Change Up From Normal Previews
Normally we do the “attacking” and “defending” thing but we’ll change it up here. The main thing is that Chandler Morris is in a funk and he needs to get out of it. He was staring down his guy vs Army, making bad decisions vs UTSA, and not moving smoothly from one read to another. The head coach blamed some of his own playcalling here and there, and we’ve blamed some of the routes, but the throws have been bad. Everyone is a little banged up and pain changes your decision making, sure. This is football, though. No one is feeling good anymore. It is November. There are aches and pains all over. That cannot mean you throw into triple coverage instead of taking the easy yards. That can’t mean you don’t stand tall and make a throw.
Overall the season play has been good, but when the squad has needed Morris to be great, he has been small. It is a tough request, but that’s the game. To be great you have to play great in important moments. Morris was awesome vs Memphis, but has been mediocre at best and awful at worst in the time since.
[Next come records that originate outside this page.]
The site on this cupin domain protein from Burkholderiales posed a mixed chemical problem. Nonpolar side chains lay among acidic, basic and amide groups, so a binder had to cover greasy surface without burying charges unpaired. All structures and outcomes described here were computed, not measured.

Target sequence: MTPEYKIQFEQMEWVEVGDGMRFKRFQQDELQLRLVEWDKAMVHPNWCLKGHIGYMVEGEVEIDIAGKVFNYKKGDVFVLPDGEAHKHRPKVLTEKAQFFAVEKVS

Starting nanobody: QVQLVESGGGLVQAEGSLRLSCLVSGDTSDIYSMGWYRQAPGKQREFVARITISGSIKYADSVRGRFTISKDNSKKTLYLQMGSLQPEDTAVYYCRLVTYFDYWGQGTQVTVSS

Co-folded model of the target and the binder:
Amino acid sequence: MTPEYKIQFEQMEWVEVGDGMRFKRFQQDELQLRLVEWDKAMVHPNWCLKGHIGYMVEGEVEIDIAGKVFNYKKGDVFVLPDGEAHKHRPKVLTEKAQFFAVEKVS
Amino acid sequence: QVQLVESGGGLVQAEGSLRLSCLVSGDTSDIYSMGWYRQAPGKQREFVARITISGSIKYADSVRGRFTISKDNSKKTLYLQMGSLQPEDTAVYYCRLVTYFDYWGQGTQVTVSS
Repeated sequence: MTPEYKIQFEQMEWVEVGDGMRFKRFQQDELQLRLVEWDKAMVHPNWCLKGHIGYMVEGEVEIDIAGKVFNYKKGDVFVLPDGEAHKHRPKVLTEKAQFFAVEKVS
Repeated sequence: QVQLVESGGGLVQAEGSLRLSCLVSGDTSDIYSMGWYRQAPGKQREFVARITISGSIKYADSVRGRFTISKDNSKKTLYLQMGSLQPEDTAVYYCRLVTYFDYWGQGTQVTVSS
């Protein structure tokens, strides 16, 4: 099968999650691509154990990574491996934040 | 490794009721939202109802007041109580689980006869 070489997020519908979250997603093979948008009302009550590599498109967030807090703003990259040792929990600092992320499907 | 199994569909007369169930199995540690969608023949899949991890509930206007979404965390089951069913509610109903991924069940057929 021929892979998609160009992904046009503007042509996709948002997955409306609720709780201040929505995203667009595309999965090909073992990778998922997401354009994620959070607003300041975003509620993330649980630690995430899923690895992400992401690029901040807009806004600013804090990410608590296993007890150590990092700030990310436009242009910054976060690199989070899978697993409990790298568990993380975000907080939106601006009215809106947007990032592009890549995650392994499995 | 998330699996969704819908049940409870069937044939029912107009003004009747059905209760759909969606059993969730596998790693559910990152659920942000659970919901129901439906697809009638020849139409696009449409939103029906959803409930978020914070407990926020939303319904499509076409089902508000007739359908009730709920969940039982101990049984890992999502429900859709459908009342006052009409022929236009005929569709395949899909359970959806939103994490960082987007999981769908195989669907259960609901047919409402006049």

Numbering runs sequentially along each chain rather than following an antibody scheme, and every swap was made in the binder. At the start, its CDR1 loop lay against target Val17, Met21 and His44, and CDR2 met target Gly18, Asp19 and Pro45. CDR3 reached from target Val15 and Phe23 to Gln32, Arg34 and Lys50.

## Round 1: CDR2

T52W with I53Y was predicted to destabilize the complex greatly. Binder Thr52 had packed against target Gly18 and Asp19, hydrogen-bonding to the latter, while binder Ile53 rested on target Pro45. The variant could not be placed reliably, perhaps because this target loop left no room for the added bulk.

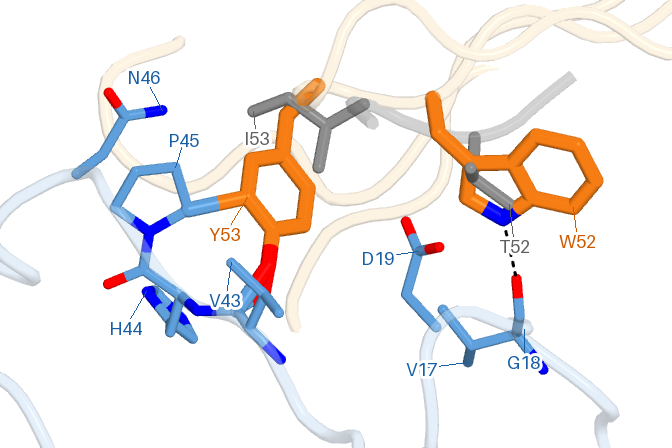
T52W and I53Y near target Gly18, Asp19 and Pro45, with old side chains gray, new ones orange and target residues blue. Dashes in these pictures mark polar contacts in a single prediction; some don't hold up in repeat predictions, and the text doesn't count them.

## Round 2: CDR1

Defensively, do not expect too much different other than play calls. At this point in the season we will see that 3-4 scheme we saw from Wyoming to Tulane and most of the same calls there. The base looks with some occasional pressures? Yep. Might we see some more or less conservative calls on third down? Perhaps. Caponi liked to bring some pressures on third down — that’s not unusual in the grand scheme of things. The types of pressures Odom will call and who to bring is the difference we can look for.
The head coach asked for more 3rd down stops and more turnovers. You get the former by winning first and second down. You get the latter by disrupting the blocking schemes on all downs. You git the QB, you make him throw under duress. You gang tackle the ball carrier.
Eric Morris called the team too slow and too weak after last game. Presumably he knows that you can’t get faster and stronger in a week’s time, but he knows you can play faster. The defense simplifying the game plan and moving quicker is one way to do things. The downside of being simple is that you can be predictable. Let’s watch for that.
I’ve been of the mind that Caponi was limited by the youth on the squad, as the mistakes were from experience. He did a lot of dramatic stomping and things, and I do not think that is a good look. Sure, bud, we can see you are unhappy. The time to make those improvements is during the week when you have time to coach up the right reads and things. For that choice alone, I can see the rationale in making a change.
North Texas has two more scheduled games and a possible 8-win season if it all breaks right. It starts with a winnable game vs ECU, but as we said last week, even if the margin for error is larger than it was vs Tulane/Army, it does not mean you can make mistakes and no get punished. The offense needs to be crisper. That is on Chandler Morris. It is also on Eric Morris for putting his team in better positions. It is also incumbent upon the skill guys to do better. McGill was not hitting the holes hard and going north/south. Ward, Conwright, Sheffield were dropping balls. Wyatt Young was falling down on routes. Carnes hasn’t been open in like three weeks. Blocks have been missed. There are cracks all over. It isn’t on just one guy, even if it is mostly on one guy.
Eric Morris said he hopes the Mean Green faithful remember that we are a family and we will stick with the team even when they are down. Sure, yeah. The die-hards always do. the casuals will not. It is what it is. Another Senior Day with a sea of chairbacks starting back at them. That is the consequence of getting thumped by your rival.
Prediction:
I said 38-17 in the preseason. I will adjust that to 27-24. We’ll see a new-DC bounce. I don’t know if Chandler Morris will bounce back from his month-long slump, however. I think this squad can still get points. The home game and the normal week to rest will help.